A key event in atherogenesis is the expression of cell adhesion molecules on endothelial cells (ECs) that recruit leukocytes to the vessel wall, where they accumulate over time and form atherosclerotic plaques filled with fatty lipids. Although lipid-lowering drugs have been beneficial in slowing down atherosclerosis, there is currently no treatment available to reduce the underlying triggers that promote EC activation. Focal adhesion kinase (FAK) is an integrin-associated protein tyrosine kinase that plays a key role in cytokine-induced pro-inflammatory molecule expression; however, the molecular mechanism has not been elucidated. We have revealed that a small molecule FAK inhibitor (PF-271) in human ECs reduces tumor necrosis factor-α (TNF-α)-induced sustained activation of nuclear factor-κB (NF-kB), a major inflammatory transcription factor. While NF-κB is normally bound to inhibitor of NF-κB α (IκBα) in the cytosol, TNF-α leads to rapid activation and nuclear localization of NF-κB after degradation of IκBα by activation of IκB kinase (IKK). Chronic exposure to cytokines leads to oscillations in NF-κB activation as IκBα is continually made by active NF-κB and degraded by active IKK. Surprisingly, we discovered that FAK inhibition blocks prolonged NF-κB activation through a time-dependent increase in IκBα protein stability, suggesting decreased IKK activity.

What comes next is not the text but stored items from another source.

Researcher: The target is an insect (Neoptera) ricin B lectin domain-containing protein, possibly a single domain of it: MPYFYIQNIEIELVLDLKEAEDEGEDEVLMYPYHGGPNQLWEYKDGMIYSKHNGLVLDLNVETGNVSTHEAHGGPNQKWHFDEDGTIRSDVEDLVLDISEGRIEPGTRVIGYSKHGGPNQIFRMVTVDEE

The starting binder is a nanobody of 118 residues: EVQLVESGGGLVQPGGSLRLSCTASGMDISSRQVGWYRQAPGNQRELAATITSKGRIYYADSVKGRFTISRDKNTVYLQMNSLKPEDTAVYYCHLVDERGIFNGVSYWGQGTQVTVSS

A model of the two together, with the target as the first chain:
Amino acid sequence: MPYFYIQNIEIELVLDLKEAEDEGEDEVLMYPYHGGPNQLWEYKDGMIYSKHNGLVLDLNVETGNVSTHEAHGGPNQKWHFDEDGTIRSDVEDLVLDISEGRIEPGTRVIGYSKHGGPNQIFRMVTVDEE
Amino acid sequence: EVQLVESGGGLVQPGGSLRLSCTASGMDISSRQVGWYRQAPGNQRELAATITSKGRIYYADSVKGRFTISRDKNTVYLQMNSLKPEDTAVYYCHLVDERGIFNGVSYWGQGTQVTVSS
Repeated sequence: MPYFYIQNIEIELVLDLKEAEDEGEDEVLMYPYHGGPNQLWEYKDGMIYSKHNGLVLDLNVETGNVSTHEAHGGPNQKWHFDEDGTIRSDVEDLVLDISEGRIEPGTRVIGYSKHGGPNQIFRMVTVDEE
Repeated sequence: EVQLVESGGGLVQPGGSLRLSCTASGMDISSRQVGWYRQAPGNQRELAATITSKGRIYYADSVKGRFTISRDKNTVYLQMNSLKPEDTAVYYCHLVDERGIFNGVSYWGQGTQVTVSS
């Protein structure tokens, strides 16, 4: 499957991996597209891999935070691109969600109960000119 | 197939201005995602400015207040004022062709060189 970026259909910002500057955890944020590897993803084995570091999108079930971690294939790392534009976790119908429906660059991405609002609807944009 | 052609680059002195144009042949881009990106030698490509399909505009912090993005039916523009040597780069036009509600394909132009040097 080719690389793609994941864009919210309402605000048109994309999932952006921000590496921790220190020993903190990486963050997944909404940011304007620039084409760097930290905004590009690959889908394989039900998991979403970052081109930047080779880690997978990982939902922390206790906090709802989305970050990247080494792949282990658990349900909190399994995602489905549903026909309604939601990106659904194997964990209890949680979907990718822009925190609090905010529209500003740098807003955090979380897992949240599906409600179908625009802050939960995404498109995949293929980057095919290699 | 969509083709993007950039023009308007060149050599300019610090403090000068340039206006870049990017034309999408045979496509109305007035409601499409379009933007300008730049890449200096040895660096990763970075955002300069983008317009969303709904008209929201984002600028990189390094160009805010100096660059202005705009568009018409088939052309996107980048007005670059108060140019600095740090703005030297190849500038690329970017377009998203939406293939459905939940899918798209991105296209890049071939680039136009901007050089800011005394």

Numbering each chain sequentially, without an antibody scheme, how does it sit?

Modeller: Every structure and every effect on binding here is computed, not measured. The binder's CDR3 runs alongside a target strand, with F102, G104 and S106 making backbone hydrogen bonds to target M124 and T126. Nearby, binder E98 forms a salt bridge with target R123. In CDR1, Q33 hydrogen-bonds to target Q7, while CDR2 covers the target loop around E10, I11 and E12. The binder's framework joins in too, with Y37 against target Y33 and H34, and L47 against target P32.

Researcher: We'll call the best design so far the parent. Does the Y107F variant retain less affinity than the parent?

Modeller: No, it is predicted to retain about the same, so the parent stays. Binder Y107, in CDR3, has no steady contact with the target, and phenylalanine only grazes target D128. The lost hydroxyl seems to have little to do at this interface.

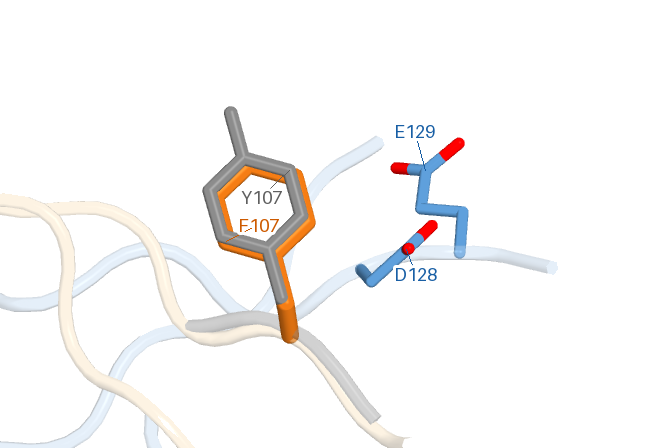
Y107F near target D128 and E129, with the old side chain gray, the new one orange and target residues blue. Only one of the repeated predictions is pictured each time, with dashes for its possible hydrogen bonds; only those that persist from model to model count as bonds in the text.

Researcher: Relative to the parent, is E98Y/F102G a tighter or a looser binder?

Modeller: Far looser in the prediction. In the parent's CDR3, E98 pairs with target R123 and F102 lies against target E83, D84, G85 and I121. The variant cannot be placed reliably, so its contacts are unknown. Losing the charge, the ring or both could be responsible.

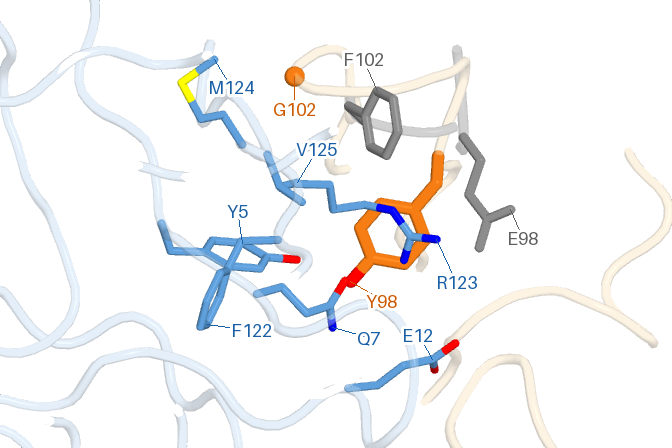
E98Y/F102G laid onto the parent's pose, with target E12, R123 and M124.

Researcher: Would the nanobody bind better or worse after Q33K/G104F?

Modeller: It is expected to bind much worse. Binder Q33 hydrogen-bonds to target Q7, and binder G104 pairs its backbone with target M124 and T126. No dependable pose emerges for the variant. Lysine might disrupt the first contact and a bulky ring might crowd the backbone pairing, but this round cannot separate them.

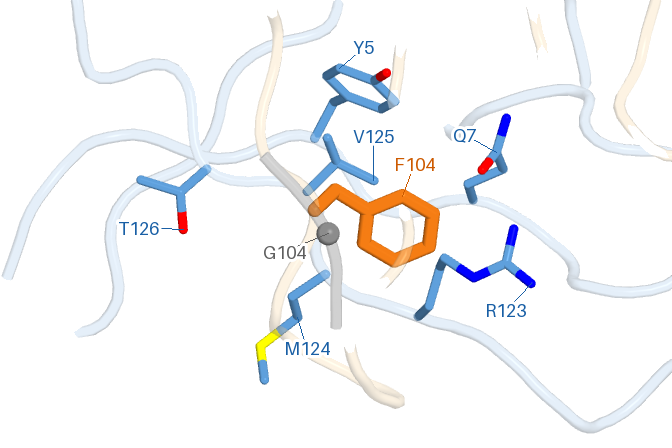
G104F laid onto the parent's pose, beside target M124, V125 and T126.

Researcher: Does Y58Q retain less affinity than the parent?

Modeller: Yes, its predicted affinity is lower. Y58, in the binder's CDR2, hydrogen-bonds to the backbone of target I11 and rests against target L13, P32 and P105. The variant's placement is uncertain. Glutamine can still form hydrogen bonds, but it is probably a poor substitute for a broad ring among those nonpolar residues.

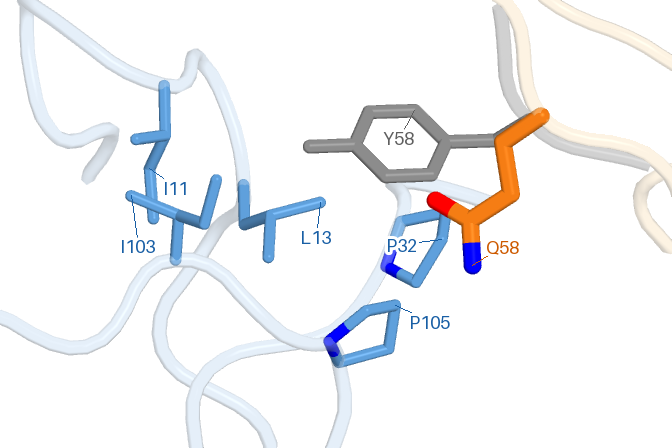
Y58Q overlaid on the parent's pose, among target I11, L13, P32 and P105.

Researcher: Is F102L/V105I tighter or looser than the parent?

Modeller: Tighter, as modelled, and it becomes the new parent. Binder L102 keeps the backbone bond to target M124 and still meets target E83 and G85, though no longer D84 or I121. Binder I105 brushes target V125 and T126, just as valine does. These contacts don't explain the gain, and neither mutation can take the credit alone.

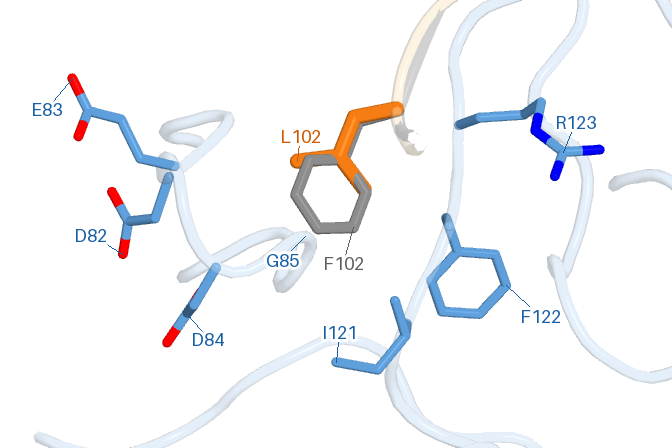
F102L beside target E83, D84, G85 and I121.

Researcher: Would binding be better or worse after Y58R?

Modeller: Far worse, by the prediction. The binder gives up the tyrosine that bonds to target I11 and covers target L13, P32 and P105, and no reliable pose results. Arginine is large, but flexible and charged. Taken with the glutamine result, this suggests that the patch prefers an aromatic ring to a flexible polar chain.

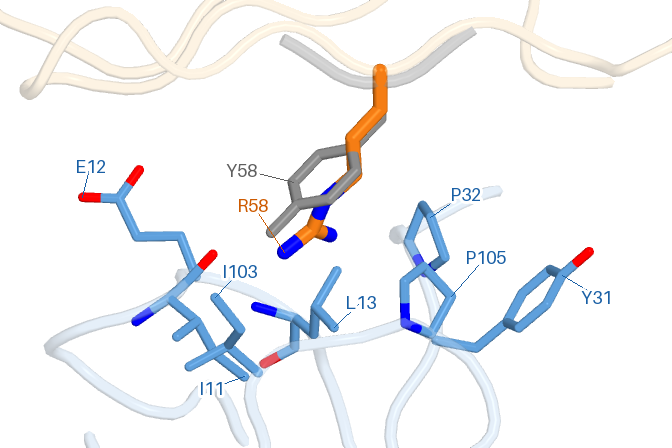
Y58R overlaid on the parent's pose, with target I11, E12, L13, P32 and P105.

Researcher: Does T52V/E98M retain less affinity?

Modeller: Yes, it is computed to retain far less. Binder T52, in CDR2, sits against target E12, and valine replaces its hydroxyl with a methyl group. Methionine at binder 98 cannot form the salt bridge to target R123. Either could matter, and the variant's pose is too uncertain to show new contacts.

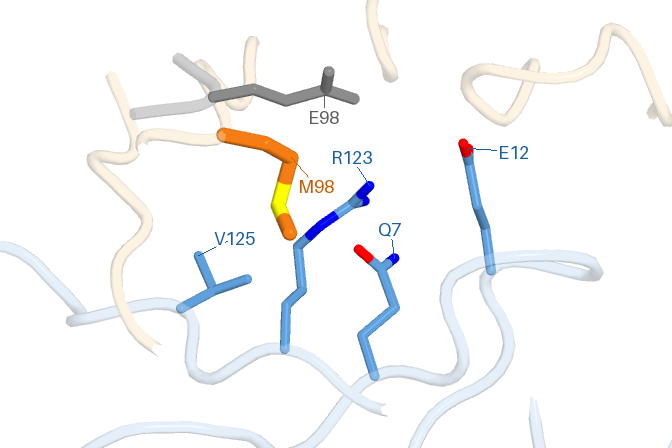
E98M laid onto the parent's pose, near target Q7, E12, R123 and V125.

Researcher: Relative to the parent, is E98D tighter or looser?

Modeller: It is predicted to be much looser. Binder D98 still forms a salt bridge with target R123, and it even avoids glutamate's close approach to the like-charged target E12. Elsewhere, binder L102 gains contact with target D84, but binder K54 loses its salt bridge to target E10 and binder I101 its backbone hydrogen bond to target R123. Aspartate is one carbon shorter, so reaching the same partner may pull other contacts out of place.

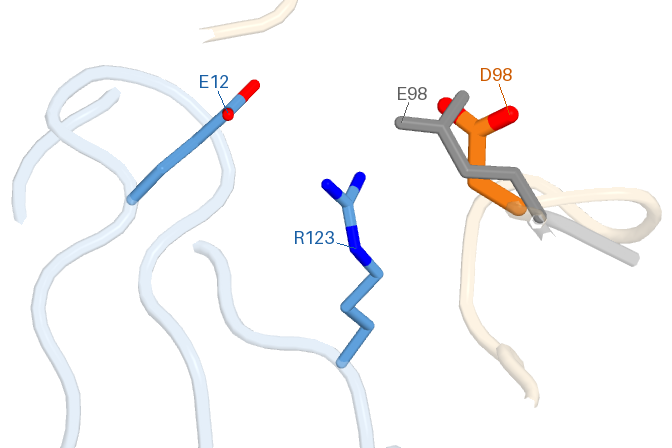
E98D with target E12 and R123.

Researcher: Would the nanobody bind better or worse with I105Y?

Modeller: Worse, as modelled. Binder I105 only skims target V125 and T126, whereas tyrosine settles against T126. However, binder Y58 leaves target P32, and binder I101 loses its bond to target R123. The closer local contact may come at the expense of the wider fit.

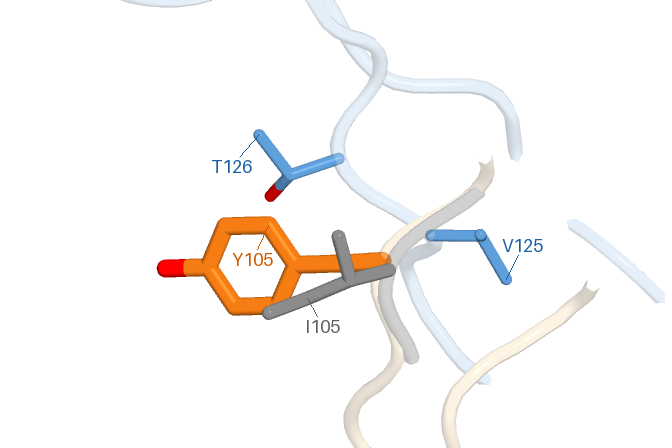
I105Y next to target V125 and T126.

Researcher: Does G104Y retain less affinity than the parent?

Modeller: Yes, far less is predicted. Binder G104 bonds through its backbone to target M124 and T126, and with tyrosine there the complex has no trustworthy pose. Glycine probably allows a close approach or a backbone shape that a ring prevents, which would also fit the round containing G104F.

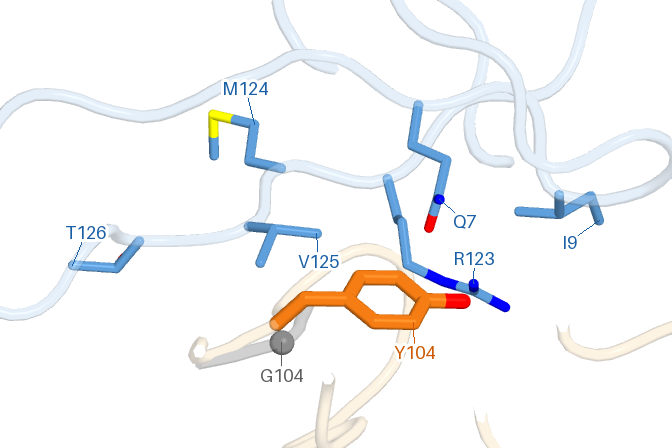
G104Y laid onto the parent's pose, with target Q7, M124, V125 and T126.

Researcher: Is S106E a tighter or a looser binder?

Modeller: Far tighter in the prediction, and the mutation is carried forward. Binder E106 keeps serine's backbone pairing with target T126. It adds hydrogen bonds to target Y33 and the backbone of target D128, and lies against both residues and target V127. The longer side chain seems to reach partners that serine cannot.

By performing in vitro IKK kinase assays, we found that FAK inhibition did indeed reduce sustained IKK activity as seen by reduced serine phosphorylation of IκBα 3hr after TNF-α stimulation. Since both cell adhesion molecule expression and NF-κB in ECs is important for atherosclerotic lesion development, we tested the efficacy of FAK inhibition on atherogenesis in vivo . We found that oral delivery of PF-271 (twice daily, 8 weeks) significantly reduced atherosclerotic lesion area in ApoE-/- mice fed a western diet. Taken together, our data demonstrates that FAK inhibition potentially reduces atherogenesis by blocking sustained NF-κB signaling through decreased IKK activity.